What the Two Numbers Mean
The first number, 111, is your systolic pressure. It measures the force of blood pushing against your artery walls when your heart beats. The second number, 64, is your diastolic pressure, measured between heartbeats when your heart is filling with blood. A healthy systolic pressure is below 120, and a healthy diastolic pressure is below 80. Your reading hits both targets.
For context, here’s where the categories fall:
- Normal: below 120 systolic and below 80 diastolic
- Elevated: 120 to 129 systolic and below 80 diastolic
- Hypertension Stage 1: 130 to 139 systolic or 80 to 89 diastolic
- Hypertension Stage 2: 140 or higher systolic or 90 or higher diastolic
These categories apply to all adults regardless of age. Older guidelines used to set a higher threshold for people over 65, but current recommendations use the same numbers for everyone.
Why This Range Is Protective
A systolic reading near 110 to 120 puts you in a range linked to meaningful health benefits.

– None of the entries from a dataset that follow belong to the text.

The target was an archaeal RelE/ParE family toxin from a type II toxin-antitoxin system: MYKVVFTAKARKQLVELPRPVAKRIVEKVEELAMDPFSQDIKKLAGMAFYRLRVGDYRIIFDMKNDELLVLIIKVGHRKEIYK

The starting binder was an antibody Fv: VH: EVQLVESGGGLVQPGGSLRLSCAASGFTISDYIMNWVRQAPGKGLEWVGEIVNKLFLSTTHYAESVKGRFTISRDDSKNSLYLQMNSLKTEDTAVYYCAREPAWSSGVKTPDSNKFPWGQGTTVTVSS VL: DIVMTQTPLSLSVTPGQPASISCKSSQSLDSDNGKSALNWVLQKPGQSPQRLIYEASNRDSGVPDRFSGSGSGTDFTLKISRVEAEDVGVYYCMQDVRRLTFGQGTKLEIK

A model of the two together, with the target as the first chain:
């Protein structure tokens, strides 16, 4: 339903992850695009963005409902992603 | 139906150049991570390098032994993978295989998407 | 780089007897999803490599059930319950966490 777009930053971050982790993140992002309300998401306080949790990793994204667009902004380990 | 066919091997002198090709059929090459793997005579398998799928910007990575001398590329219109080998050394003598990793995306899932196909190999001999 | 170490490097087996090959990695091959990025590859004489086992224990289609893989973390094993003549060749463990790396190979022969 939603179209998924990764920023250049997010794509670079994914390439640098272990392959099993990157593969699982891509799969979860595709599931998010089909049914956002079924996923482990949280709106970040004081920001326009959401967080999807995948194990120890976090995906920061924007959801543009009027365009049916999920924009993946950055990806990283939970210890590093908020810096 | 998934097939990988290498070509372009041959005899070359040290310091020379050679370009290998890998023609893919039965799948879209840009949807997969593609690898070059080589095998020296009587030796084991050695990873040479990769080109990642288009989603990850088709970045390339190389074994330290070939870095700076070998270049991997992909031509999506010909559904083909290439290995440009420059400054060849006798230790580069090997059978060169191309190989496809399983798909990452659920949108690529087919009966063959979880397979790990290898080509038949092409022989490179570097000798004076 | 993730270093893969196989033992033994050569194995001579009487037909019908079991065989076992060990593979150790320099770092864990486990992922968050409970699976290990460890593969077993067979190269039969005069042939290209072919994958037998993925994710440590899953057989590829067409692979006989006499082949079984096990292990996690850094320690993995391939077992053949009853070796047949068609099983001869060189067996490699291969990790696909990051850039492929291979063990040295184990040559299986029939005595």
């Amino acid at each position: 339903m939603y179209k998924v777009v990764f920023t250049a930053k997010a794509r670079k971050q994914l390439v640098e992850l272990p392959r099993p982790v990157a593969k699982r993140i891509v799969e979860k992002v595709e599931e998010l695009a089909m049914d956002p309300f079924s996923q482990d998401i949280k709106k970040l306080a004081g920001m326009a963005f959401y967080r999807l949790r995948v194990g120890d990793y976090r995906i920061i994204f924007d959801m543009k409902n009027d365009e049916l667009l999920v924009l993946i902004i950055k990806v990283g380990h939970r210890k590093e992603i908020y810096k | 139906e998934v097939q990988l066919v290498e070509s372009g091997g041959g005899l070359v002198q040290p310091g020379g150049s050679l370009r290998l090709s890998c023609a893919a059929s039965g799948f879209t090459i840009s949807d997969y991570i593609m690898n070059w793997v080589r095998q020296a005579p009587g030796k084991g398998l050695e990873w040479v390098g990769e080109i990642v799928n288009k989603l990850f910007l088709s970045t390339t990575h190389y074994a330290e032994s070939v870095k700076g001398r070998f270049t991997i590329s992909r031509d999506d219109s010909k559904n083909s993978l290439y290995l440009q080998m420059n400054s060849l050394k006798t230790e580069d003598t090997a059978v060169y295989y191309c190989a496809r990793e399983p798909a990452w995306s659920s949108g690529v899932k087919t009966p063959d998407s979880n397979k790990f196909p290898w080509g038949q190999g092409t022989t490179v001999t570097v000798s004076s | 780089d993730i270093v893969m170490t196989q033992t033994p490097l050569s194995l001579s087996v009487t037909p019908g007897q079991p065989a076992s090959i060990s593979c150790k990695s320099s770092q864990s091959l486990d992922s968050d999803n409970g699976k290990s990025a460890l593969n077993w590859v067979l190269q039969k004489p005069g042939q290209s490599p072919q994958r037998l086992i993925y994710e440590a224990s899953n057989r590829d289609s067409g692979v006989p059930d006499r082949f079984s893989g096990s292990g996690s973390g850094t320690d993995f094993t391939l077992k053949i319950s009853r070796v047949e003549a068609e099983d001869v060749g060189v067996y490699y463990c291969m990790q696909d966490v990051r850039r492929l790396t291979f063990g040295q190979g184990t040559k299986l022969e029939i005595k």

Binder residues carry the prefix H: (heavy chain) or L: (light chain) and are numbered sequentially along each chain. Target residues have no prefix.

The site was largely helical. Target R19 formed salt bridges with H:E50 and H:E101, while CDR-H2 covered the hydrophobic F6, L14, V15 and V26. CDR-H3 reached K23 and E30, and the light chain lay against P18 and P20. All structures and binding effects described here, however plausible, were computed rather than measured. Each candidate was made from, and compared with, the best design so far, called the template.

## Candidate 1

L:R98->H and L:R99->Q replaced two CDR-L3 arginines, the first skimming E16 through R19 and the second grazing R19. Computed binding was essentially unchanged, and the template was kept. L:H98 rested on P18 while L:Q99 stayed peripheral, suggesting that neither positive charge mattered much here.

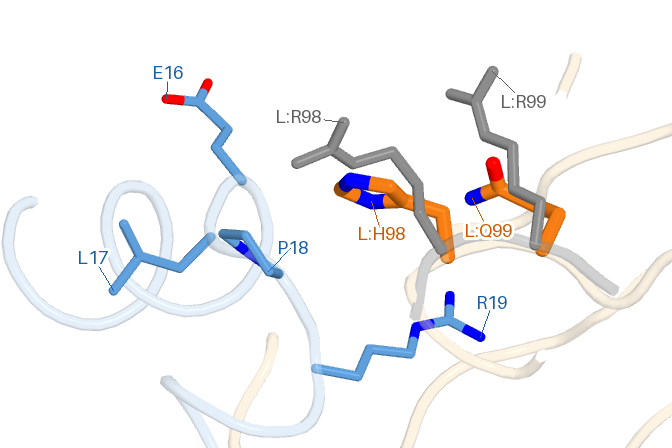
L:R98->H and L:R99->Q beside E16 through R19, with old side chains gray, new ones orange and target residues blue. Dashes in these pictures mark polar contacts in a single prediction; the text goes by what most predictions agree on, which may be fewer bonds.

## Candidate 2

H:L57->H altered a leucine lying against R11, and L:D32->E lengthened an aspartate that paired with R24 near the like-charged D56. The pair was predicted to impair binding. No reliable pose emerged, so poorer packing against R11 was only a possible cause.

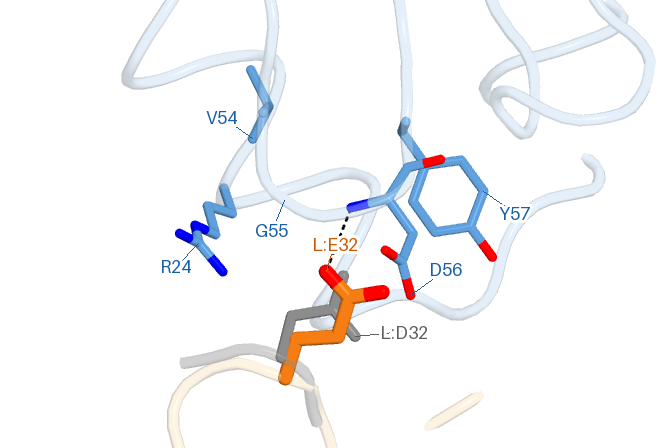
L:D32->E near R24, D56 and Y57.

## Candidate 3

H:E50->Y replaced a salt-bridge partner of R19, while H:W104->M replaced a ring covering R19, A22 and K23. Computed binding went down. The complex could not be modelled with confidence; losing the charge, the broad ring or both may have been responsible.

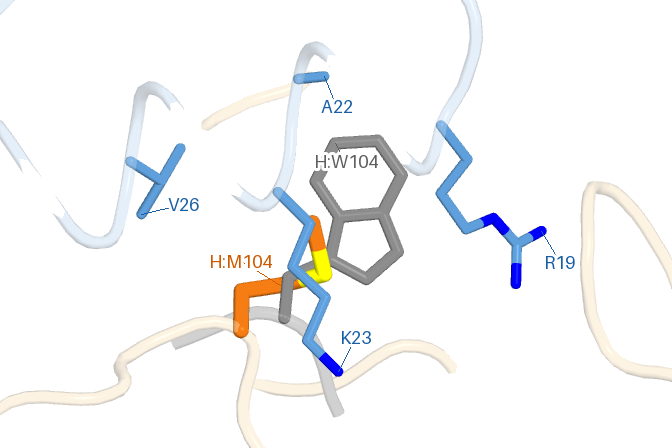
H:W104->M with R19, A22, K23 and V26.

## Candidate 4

A large 2015 study found that keeping systolic pressure at or below 120 significantly reduced heart attacks and strokes compared to a more relaxed target of 140. More recent research has added another benefit: a 15% drop in dementia risk when blood pressure stays under tighter control. At 111 systolic, you’re right in that protective zone without being so low that it causes problems.
Is 64 Diastolic Too Low?
Some people see a diastolic number in the 60s and worry it’s too low. In most cases, it’s not. There is no firm numerical cutoff for “too low” blood pressure. Most doctors consider blood pressure too low only when it causes symptoms like dizziness, fainting, blurred vision, fatigue, or trouble concentrating. If you feel fine at 111/64, the reading is working well for you.
The gap between your two numbers (called pulse pressure) is also worth noting. Yours is 47, calculated by subtracting 64 from 111. A normal pulse pressure is around 40. Readings above 60 become a risk factor for heart disease, particularly in older adults. At 47, yours is slightly above the textbook ideal but well below the concerning threshold.

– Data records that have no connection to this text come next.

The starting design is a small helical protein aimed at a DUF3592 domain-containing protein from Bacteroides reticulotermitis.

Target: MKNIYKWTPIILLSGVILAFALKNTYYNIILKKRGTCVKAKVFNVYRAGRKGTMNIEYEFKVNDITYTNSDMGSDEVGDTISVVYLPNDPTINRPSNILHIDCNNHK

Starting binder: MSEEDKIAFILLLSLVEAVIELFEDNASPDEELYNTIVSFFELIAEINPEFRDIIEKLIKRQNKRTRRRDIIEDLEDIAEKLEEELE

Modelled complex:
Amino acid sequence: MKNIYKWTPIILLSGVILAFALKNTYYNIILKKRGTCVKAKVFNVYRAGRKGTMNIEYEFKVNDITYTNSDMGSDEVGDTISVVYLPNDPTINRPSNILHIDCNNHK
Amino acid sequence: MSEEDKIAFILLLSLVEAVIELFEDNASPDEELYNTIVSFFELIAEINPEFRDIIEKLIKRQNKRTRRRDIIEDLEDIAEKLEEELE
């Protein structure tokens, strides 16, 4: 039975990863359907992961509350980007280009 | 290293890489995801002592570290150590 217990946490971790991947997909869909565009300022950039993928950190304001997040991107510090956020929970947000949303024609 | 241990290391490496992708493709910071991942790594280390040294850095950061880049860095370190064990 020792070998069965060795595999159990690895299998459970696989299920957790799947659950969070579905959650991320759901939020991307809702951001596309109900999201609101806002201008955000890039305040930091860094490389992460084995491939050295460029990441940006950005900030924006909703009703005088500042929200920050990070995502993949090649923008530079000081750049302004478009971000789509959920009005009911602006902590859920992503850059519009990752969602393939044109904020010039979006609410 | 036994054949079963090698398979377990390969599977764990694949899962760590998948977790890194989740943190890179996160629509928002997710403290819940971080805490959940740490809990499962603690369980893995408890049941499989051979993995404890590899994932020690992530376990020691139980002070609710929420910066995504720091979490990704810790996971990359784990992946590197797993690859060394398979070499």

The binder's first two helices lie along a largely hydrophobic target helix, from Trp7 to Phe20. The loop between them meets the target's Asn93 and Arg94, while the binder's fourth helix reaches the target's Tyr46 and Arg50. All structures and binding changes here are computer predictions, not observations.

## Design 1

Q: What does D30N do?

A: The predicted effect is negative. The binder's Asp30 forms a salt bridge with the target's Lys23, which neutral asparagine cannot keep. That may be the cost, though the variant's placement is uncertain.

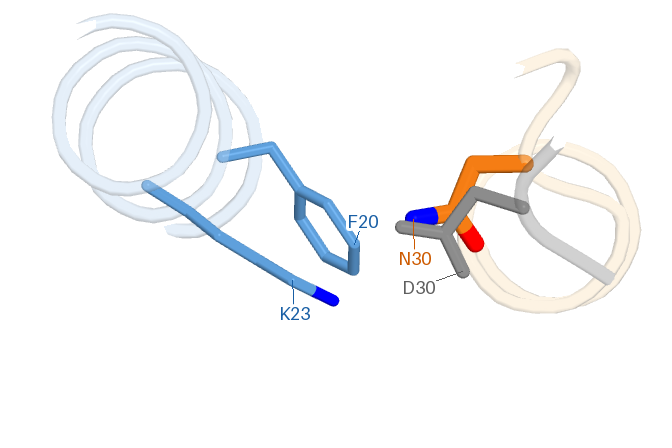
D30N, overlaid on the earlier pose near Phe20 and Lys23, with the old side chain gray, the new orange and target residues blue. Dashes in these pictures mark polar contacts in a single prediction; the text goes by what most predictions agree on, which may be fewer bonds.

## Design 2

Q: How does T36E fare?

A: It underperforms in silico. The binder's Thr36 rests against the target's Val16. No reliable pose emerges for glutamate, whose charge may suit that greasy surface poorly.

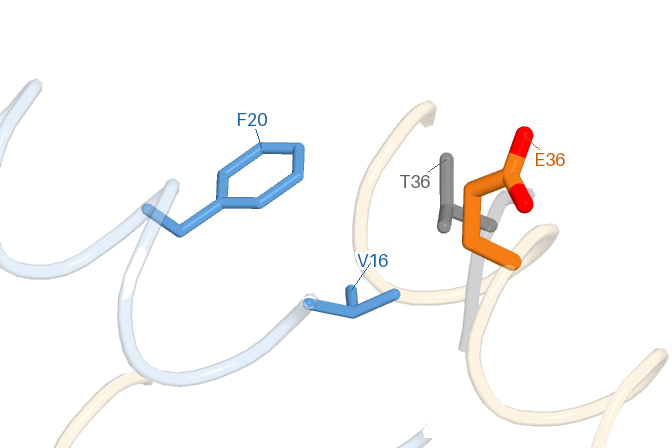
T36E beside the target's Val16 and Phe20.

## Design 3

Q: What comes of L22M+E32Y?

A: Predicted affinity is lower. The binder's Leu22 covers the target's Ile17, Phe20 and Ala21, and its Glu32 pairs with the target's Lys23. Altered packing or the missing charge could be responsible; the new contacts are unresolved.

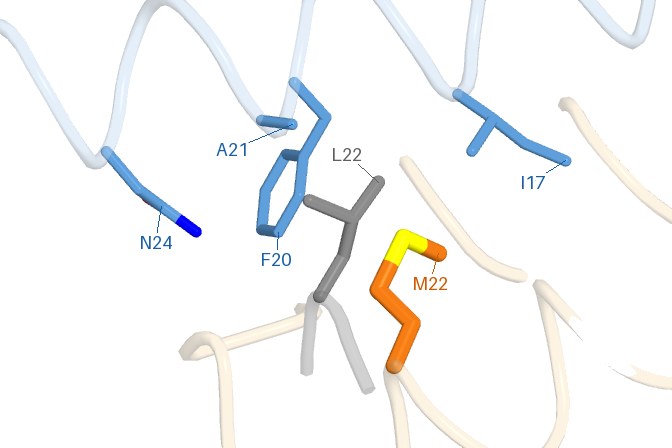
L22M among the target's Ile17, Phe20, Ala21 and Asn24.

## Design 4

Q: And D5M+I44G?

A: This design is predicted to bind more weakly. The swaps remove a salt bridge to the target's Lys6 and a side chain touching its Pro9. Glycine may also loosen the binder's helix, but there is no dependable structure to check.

When a Normal Reading Could Be Misleading
A single blood pressure reading is a snapshot, not the full picture. Your numbers fluctuate throughout the day based on stress, hydration, caffeine, activity level, and even whether you need to use the bathroom. To get a reliable baseline, several conditions matter: you should sit quietly for three to five minutes before the reading, keep your feet flat on the floor, rest your arm on a surface at chest height, and avoid caffeine, exercise, or smoking for at least 30 minutes beforehand. Talking during the measurement can also skew results.
Cuff size matters too. If the cuff is too small for your arm, the reading may come back artificially high. If it’s too large, it may read lower than your actual pressure. The cuff bladder should wrap around 75% to 100% of your upper arm.
If you took this reading under less-than-ideal conditions (standing up, right after coffee, using a wrist cuff), it’s worth repeating it properly to confirm.
Watch for Symptoms, Not Just Numbers
Even with a textbook-normal reading, pay attention to how you feel. Some people naturally run on the lower end and feel perfectly fine. Others may notice lightheadedness when standing up quickly (a condition called orthostatic hypotension) or after large meals. A sudden drop of just 20 mmHg from your baseline can cause dizziness or fainting, even if the resulting number still looks “normal” on paper.
Symptoms that would make any blood pressure reading worth discussing with a doctor include frequent dizziness, episodes of blurred or fading vision, unexplained fatigue, fainting, and trouble concentrating. In the absence of these symptoms, 111/64 is a reading most people would be happy to have.
How Often to Recheck
With a normal reading, you don’t need to obsess over daily monitoring. The CDC recommends talking with your healthcare provider about how often to measure, but for people without high blood pressure, a check at your regular annual visit is typically sufficient. If you have a home monitor, an occasional reading every few months helps you spot trends over time, which is more useful than any single number.